拍完這一鏡正好是中午,導演知道沈安的身份,看見今天沈安過來,便提出給江寒一個午休的時間。劇組每天的工作內容就是提前計劃好了的,沈安聽見之後毫不猶豫就拒絕了,直接讓導演多給他一份盒飯就行。
導演見他這樣就笑了,江寒也松了一口氣,最後兩個人就在江寒休息室裏趴着一份淡油淡鹽的盒飯。江寒一邊盯着他看,一邊嘀咕着:“非要過來幹嘛?看我有多慘嗎?”
依舊是這熟悉的畫風,沈安聽笑了,“對啊,專門跑過來幸災樂禍的。”
“那你可真閑,”江寒輕哼一聲,說道:“不抓緊機會,小心你哪天就糊了。

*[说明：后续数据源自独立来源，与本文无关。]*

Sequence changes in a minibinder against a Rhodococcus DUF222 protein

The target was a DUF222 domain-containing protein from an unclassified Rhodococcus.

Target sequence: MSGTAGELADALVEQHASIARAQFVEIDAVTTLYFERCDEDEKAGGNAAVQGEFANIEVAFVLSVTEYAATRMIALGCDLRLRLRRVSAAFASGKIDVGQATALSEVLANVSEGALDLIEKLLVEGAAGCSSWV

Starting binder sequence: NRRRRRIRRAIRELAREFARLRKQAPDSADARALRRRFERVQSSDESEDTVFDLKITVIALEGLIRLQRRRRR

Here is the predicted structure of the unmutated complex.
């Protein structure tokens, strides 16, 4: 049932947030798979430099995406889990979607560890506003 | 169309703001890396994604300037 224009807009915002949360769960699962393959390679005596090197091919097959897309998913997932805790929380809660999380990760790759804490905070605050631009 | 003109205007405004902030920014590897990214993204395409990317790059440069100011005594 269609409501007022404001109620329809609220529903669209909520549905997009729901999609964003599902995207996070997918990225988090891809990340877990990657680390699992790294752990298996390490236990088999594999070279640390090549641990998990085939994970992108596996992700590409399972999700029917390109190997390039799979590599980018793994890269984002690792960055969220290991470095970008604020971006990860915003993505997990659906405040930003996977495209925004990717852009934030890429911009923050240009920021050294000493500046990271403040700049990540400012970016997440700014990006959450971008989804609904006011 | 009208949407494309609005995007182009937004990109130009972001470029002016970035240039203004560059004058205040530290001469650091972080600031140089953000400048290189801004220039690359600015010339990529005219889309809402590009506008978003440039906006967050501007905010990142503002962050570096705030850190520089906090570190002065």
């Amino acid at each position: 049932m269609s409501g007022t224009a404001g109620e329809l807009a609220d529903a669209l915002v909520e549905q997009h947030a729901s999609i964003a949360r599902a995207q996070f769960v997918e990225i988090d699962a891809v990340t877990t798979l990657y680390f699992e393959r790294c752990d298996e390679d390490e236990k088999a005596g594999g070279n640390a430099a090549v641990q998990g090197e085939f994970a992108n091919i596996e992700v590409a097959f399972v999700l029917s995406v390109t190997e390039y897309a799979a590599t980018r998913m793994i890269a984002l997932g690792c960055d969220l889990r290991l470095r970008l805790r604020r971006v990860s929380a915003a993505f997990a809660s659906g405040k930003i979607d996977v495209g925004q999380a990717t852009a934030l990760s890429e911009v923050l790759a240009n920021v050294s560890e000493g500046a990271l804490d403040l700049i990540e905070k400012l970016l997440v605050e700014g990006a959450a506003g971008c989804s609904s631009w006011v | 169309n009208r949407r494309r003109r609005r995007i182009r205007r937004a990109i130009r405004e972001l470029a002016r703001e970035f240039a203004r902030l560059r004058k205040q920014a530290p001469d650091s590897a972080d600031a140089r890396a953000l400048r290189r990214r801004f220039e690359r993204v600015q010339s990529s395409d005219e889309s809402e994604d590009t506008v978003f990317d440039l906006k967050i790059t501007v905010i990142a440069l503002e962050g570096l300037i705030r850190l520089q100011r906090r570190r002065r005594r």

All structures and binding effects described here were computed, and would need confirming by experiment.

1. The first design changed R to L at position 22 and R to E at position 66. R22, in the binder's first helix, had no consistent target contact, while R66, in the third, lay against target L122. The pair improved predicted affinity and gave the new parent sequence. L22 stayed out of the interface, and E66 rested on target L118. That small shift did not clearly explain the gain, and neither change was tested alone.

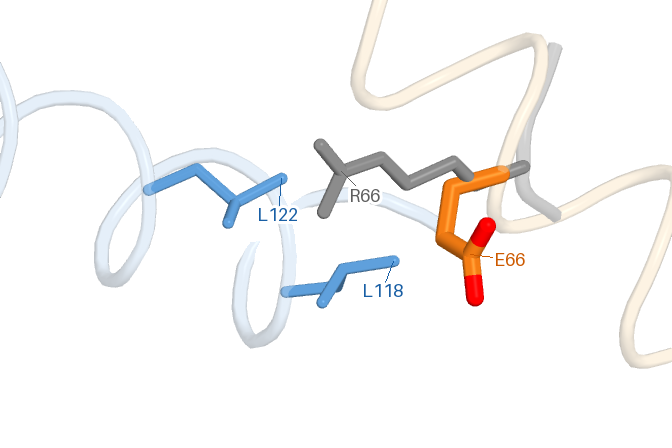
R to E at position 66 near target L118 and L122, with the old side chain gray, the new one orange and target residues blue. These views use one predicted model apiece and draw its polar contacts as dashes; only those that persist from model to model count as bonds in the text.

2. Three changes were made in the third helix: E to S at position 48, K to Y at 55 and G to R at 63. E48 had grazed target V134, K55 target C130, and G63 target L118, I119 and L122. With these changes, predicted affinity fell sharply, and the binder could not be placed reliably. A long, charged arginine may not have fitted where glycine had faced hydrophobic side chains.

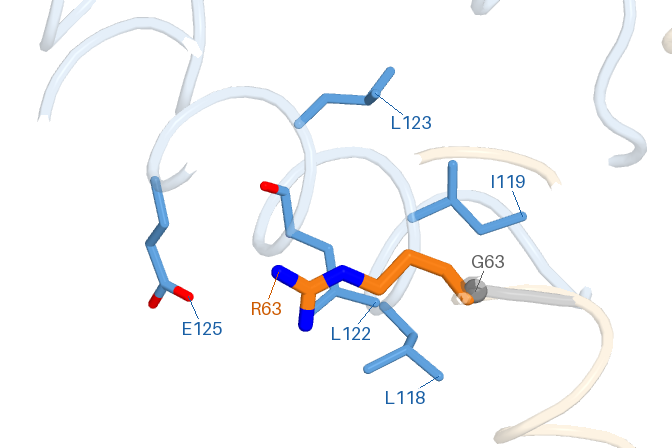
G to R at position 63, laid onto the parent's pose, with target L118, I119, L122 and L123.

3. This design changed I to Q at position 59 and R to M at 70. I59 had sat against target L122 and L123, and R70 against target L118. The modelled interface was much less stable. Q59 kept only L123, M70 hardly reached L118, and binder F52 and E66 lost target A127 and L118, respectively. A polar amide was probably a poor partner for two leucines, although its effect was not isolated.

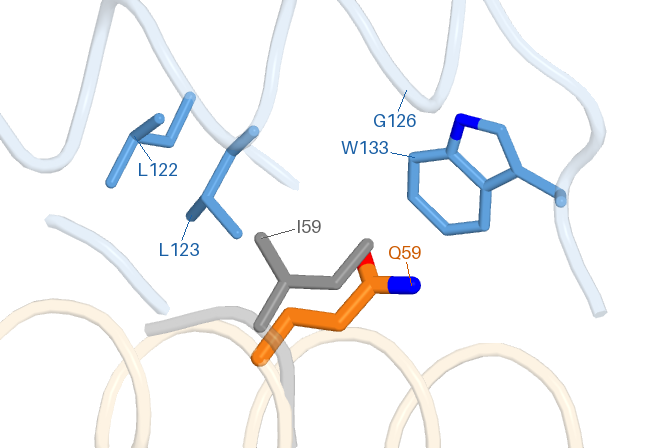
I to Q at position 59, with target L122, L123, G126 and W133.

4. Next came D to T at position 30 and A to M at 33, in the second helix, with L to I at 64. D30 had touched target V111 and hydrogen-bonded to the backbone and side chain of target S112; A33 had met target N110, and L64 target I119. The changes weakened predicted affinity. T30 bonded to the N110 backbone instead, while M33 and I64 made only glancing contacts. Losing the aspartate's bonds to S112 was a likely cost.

”
沈安故意逗他:“糊了就去給你當老板。”
江寒白了他一眼,“你還挺驕傲!”
“對啊。”
過了一會兒,沈安手機響了起來,然後進來了數十個外賣小哥。江寒這才知道,沈安剛剛給整個劇組的人都訂了奶茶和甜點,送進來的那瞬間整個劇組的人都驚了——這個牌子的奶茶和甜點,一次買這麽多,沒有四位數拿不下來,可見沈安對江寒這個朋友有多重視。
江寒用筷子戳了戳自己的那份小蛋糕,許久才說:“你虧大了,以後我可還不起。”
“啊!沒事,”沈安故意笑着說:“反正你賺的錢也要落到我家。”
午飯過後,劇組又開始了新鏡頭的拍攝,沈安一點兒也不端架子,戴着帽子在一邊看着。不知道是不是因為他和沈袁的關系,男一號在下午的時候收斂了幾分,他的經紀人還專門過來和沈安打了個招呼,沈安也是這時候才知道,這又是哪家的公子。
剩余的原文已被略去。